Im politischen Zentrum rund ums Bundeshaus geht es zwar gesitteter und aufgeräumter zu und her. Aber der Geist der Linken, Grünen und Woken herrscht auch hier. Nur anarchistisch ist man hier nicht.
Eine Stadt voller Staatsdiener
Mehr als 40 Prozent der Erwerbstätigen, die in der Stadt Bern wohnen, arbeiten bei der öffentlichen Verwaltung oder in verwandten Bereichen wie Erziehung, Gesundheit und Soziales. Fast der Hälfte der Stadtberner geht das Bewusstsein für ein funktionierendes Wirtschaftssystem schon deshalb ab, weil sie die Privatwirtschaft nur vom Hörensagen kennen. Und weil viele der restlichen 60 Prozent mit einem Diener des Staats verheiratet, verschwägert oder bestens befreundet sind, verbreitet sich diese Perspektive kreisartig.
Die Erbschaftssteuer-Initiative zeigt, wohin das führt: In der Bundesstadt lebt eine Mehrheit von Stimmbürgern, die kein Problem damit haben, das Geld mit vollen Händen auszugeben, weil man es sich ja jederzeit bei der arbeitenden Bevölkerung zurückholen kann. Das macht man auch innerhalb der eigenen Stadtmauern. In den nächsten zwei bis drei Jahren dürfte die Bruttoverschuldung auf über 1,8 Milliarden Franken steigen und bald auf 10.000 Franken pro Einwohner.
Mehr Staat statt Eigenverantwortung?
Zudem scheint der Versuch unserer Vorfahren, eine Zentralisierung zu verhindern, wohl doch fehlgeschlagen. Denn die laufend wachsende Bundesverwaltung – es sind bald 39.000 Stellen – ist der heimliche Herr im Haus. Das Parlament kann dem Wust von Papier, der aus Bundesämtern, Abteilungen und Dienststellen herausgepresst wird, gar nicht mehr Herr werden und lässt sich längst willenlos von den Verwaltungsspitzen führen. Diese treffen sich nach Feierabend mit ihren ebenfalls beim Staat angestellten Freunden und diskutieren, wie man private Unternehmer am Gängelband führen und gleichzeitig noch ordentlich ausnehmen kann.

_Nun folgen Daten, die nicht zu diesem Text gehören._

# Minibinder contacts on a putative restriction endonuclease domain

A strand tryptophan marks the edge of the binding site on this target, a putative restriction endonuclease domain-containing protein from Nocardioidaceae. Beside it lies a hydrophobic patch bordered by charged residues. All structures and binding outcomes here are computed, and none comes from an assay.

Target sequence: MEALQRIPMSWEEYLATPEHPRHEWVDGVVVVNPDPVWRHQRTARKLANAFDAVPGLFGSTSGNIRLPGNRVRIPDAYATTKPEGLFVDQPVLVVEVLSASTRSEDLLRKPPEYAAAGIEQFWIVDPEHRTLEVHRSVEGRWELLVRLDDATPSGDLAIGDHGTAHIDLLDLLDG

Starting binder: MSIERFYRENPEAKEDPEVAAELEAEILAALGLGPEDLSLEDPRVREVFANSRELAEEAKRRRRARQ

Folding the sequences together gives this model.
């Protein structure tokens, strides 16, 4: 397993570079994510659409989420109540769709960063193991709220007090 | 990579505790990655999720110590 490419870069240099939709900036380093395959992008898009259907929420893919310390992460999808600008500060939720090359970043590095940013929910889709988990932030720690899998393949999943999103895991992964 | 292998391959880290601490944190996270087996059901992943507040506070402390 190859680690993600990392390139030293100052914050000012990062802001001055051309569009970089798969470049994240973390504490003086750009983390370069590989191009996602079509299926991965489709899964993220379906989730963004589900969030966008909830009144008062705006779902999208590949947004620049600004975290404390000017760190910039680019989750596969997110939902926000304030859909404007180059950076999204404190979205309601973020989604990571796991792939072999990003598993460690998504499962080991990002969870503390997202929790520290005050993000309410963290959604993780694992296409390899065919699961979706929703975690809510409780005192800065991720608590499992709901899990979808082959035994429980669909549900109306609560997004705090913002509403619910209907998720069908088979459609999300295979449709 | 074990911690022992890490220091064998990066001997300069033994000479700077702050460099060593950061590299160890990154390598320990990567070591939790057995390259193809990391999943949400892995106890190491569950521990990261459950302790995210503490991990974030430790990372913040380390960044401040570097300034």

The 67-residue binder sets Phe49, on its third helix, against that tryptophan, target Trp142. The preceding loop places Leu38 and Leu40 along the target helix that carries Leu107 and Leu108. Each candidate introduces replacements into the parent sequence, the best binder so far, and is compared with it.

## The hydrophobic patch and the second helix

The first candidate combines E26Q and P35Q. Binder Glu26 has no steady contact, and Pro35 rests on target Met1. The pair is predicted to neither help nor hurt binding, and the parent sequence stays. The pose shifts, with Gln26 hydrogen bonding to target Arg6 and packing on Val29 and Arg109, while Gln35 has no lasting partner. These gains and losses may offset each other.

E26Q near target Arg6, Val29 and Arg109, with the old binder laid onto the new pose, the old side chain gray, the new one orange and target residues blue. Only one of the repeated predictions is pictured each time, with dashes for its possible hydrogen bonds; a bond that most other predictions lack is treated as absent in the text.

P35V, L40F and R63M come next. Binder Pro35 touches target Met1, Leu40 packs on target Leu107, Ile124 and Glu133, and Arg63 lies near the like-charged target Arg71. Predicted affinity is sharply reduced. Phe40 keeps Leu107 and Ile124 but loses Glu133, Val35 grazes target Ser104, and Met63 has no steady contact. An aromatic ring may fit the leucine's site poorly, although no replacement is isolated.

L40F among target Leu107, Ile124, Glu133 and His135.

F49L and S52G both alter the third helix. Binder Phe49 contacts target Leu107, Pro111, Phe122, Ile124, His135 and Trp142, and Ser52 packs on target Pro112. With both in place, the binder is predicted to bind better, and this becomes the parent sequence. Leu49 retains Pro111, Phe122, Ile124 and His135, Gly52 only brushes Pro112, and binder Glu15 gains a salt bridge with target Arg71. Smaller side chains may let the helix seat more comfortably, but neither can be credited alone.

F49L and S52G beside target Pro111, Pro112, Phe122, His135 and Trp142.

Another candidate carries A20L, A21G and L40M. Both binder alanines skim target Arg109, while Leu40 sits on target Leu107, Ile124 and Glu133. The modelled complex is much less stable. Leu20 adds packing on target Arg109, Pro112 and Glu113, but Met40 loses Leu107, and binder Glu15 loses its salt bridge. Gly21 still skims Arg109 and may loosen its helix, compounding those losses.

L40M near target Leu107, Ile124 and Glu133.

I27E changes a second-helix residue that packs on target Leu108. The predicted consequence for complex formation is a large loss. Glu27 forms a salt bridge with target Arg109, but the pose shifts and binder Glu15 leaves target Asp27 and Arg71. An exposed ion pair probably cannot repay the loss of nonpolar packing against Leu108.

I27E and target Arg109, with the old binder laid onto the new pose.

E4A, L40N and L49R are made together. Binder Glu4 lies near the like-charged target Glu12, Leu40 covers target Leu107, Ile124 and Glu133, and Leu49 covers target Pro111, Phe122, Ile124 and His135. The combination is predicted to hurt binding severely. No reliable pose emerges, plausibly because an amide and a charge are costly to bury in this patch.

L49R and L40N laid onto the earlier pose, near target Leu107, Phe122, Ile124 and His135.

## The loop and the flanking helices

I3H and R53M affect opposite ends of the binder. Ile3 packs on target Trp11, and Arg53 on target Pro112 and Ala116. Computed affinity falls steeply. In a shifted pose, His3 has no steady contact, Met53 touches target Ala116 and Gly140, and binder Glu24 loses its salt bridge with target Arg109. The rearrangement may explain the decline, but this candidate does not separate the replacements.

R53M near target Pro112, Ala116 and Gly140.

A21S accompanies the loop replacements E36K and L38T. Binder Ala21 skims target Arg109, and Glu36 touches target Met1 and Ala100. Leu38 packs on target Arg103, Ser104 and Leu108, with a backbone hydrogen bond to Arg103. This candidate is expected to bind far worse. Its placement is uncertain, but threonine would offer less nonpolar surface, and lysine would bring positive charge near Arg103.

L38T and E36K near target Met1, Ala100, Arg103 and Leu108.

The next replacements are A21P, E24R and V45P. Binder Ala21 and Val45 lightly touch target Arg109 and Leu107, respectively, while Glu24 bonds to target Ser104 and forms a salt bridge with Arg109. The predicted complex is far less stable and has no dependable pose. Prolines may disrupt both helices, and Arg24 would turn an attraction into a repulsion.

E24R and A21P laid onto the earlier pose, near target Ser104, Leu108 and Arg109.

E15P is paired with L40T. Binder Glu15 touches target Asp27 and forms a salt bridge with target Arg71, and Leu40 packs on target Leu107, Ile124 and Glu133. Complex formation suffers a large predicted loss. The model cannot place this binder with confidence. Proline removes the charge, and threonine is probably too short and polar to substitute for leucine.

Der Staat, der über allem steht, Eigenverantwortung und privates Engagement als lästige Phänomene im Rest der Schweiz: Diese Haltung sitzt vielen Bernern tief in den Knochen. Sie können sich das in größter Entspannung leisten. Der einstige Beamtenstatus wurde zwar zugunsten eines öffentlich-rechtlichen Anstellungsverhältnisses abgeschafft, was theoretisch bedeutet, dass diese Leute Arbeitnehmer wie alle anderen und damit kündbar sind. Aber wer nicht gerade mit dem Tafelsilber des Bundesrats in der dunklen Nacht verschwindet, ist in Sicherheit. Und nirgends kann man so einfach nichts tun und gleichzeitig überaus beschäftigt wirken wie bei der Bundesverwaltung.

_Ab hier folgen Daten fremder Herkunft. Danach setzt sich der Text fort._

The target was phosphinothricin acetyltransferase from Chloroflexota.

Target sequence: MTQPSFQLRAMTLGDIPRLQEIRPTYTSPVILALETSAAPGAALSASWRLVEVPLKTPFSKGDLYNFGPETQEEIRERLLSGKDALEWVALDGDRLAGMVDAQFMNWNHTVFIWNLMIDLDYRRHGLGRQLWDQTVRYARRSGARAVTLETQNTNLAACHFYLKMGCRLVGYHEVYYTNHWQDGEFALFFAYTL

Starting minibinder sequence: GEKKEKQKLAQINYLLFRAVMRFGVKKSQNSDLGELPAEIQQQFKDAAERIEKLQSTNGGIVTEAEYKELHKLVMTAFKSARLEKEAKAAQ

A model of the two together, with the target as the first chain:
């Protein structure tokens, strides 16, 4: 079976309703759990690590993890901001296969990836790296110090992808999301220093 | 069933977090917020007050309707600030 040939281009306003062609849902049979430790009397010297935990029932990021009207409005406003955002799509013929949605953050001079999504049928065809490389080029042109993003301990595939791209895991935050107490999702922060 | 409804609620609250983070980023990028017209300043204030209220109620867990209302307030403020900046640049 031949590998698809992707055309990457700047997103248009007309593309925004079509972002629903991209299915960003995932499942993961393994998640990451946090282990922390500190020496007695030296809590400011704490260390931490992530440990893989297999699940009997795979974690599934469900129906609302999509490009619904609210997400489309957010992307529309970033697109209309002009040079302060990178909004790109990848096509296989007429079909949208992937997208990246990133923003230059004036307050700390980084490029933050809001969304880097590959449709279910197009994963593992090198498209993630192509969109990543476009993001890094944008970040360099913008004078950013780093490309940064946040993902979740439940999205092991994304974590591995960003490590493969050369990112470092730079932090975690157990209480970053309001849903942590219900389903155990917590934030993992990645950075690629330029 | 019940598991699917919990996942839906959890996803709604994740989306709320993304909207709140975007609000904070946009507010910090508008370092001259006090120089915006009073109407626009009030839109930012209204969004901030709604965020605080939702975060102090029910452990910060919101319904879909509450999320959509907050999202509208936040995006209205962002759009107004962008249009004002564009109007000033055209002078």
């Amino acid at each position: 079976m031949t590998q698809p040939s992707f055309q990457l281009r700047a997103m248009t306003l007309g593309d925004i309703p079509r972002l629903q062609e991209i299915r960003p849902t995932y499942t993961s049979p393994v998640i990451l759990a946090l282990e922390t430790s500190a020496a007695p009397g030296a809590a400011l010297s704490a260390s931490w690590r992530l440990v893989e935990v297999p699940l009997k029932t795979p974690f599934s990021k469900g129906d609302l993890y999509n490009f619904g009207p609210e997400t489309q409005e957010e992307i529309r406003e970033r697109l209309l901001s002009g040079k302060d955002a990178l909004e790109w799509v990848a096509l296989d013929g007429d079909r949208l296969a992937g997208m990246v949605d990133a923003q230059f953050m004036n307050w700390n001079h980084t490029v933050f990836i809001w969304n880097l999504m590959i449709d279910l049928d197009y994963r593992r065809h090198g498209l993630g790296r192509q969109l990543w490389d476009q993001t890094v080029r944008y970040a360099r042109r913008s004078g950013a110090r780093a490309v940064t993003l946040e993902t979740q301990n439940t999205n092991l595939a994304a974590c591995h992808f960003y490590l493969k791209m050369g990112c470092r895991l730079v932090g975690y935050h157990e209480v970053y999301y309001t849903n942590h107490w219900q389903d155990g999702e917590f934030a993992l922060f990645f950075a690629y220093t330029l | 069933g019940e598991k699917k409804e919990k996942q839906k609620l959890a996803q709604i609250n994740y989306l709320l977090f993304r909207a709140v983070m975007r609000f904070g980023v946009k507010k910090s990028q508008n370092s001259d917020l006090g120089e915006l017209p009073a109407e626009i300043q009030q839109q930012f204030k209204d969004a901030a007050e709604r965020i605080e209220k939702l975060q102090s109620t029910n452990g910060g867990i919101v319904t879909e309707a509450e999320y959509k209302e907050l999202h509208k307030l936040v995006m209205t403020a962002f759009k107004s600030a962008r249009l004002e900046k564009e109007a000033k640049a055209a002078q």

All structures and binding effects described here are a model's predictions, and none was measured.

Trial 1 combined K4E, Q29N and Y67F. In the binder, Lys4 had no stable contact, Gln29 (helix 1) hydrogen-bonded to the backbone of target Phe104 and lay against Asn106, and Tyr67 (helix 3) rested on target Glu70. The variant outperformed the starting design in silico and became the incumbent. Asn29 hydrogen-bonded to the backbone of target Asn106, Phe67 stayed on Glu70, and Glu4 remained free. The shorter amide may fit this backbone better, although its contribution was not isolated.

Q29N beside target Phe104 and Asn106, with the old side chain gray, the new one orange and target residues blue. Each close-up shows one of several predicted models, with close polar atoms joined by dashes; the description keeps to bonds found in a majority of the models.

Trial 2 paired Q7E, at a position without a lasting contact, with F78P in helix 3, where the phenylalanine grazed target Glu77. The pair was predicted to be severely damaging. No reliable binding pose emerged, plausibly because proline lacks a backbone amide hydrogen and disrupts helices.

Dass die Stadt Bern verhaltensauffällige Abstimmungsresultate liefert, damit kann das Land leben. Dass aber mitten in der Schweiz ein Mekka bedingungsloser Staatstreue entstanden ist, kombiniert mit einer heimlichen Sehnsucht nach einem Schuss Sozialismus, und dass das alles tief in die Bundesverwaltung reicht: Das muss zu denken geben.